HeraMED (Israel, Australian Stock Exchange publicly listed company) provided partial salary support to Joondalup Health Campus for a nurse throughout the study to help the clinical implementation of the HeraCARE system into the antenatal clinic. HeraMed provided the raw FHR data in excel format for independent analysis by the study team, and the photographs and the image of the overlaying FHR traces used in this manuscript. HeraMed had no other role in the development of the protocol, manuscript or the conclusions. The Authors declare no Competing Financial or Non-Financial Interests.

Ethical approval and consent to participate

Informed written consent was obtained from all participants, and the Ramsay Health Care Human Research Ethics Committee of Victoria and New South Wales, approved the study (reference No. 2020-005).
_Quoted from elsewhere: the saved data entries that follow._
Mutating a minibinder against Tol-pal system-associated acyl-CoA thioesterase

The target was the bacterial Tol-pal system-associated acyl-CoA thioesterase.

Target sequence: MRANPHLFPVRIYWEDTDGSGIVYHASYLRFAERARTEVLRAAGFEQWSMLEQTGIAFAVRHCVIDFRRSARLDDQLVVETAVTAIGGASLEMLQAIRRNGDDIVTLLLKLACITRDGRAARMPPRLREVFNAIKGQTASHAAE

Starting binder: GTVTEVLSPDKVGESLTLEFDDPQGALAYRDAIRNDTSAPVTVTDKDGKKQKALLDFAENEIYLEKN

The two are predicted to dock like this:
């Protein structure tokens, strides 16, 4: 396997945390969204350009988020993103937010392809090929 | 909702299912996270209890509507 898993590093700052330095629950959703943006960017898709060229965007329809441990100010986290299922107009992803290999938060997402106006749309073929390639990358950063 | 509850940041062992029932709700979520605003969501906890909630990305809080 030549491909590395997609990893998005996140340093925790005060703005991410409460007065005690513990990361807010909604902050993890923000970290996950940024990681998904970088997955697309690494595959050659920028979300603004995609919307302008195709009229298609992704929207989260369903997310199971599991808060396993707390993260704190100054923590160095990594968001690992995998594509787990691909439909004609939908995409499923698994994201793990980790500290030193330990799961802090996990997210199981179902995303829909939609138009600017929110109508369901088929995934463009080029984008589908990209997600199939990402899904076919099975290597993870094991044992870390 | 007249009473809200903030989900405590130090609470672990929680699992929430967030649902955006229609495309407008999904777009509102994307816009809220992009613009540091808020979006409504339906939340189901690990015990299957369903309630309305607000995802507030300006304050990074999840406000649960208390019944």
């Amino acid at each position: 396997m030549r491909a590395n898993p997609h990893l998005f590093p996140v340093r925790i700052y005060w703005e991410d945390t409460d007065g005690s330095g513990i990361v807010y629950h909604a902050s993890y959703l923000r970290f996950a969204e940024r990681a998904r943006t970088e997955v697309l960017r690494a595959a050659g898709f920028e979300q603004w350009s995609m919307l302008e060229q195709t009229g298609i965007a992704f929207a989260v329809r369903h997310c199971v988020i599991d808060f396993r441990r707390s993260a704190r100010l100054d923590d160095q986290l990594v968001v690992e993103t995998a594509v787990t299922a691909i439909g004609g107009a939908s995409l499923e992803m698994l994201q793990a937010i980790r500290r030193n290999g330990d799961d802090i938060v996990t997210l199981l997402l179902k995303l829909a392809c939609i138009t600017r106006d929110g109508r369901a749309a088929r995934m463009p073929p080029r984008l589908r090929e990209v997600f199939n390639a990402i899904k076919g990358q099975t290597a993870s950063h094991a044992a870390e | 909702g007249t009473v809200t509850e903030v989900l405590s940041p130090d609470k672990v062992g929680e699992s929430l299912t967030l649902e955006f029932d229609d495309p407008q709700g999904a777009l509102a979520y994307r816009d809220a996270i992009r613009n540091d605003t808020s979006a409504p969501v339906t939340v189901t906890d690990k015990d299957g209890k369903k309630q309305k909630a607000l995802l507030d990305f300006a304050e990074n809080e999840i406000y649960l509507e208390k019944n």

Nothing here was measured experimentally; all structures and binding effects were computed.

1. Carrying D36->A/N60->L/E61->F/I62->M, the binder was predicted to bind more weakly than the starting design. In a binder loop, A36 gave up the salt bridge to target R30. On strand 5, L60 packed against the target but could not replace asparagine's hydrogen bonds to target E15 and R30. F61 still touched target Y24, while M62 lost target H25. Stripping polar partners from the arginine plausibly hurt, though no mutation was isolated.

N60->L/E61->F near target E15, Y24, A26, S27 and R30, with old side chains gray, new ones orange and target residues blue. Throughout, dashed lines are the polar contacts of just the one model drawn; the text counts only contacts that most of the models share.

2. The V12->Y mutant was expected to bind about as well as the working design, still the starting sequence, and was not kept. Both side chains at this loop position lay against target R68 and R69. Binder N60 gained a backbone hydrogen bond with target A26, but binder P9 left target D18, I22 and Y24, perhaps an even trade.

The study was registered with ANZCTR, Trial Id: ACTRN12620000739910.

Additional information

Publisher’s note Springer Nature remains neutral with regard to jurisdictional claims in published maps and institutional affiliations.

Supplementary information

Rights and permissions

Open Access This article is licensed under a Creative Commons Attribution 4.0 International License, which permits use, sharing, adaptation, distribution and reproduction in any medium or format, as long as you give appropriate credit to the original author(s) and the source, provide a link to the Creative Commons license, and indicate if changes were made. The images or other third party material in this article are included in the article’s Creative Commons license, unless indicated otherwise in a credit line to the material. If material is not included in the article’s Creative Commons license and your intended use is not permitted by statutory regulation or exceeds the permitted use, you will need to obtain permission directly from the copyright holder. To view a copy of this license, visit http://creativecommons.org/licenses/by/4.0/.

Reprints and permissions

About this article

Accuracy, interpretability and usability study of a wireless self-guided fetal heartbeat monitor compared to cardiotocography (8)

Cite this article

Porter, P., Zhou, H., Schneider, B. et al. Accuracy, interpretability and usability study of a wireless self-guided fetal heartbeat monitor compared to cardiotocography. npj Digit. Med. 5, 167 (2022). https://doi.org/10.1038/s41746-022-00714-6

Download citation

  • Received:

  • Accepted:

  • Published:

  • DOI: https://doi.org/10.1038/s41746-022-00714-6

Accuracy, interpretability and usability study of a wireless self-guided fetal heartbeat monitor compared to cardiotocography (2024)
Top Articles
Latest Posts
Recommended Articles
Article information

Author: Kieth Sipes

Last Updated:

Views: 6380

Rating: 4.7 / 5 (47 voted)

Reviews: 86% of readers found this page helpful

Author information

Name: Kieth Sipes

Birthday: 2001-04-14

Address: Suite 492 62479 Champlin Loop, South Catrice, MS 57271

Phone: +9663362133320

Job: District Sales Analyst

Hobby: Digital arts, Dance, Ghost hunting, Worldbuilding, Kayaking, Table tennis, 3D printing

Introduction: My name is Kieth Sipes, I am a zany, rich, courageous, powerful, faithful, jolly, excited person who loves writing and wants to share my knowledge and understanding with you.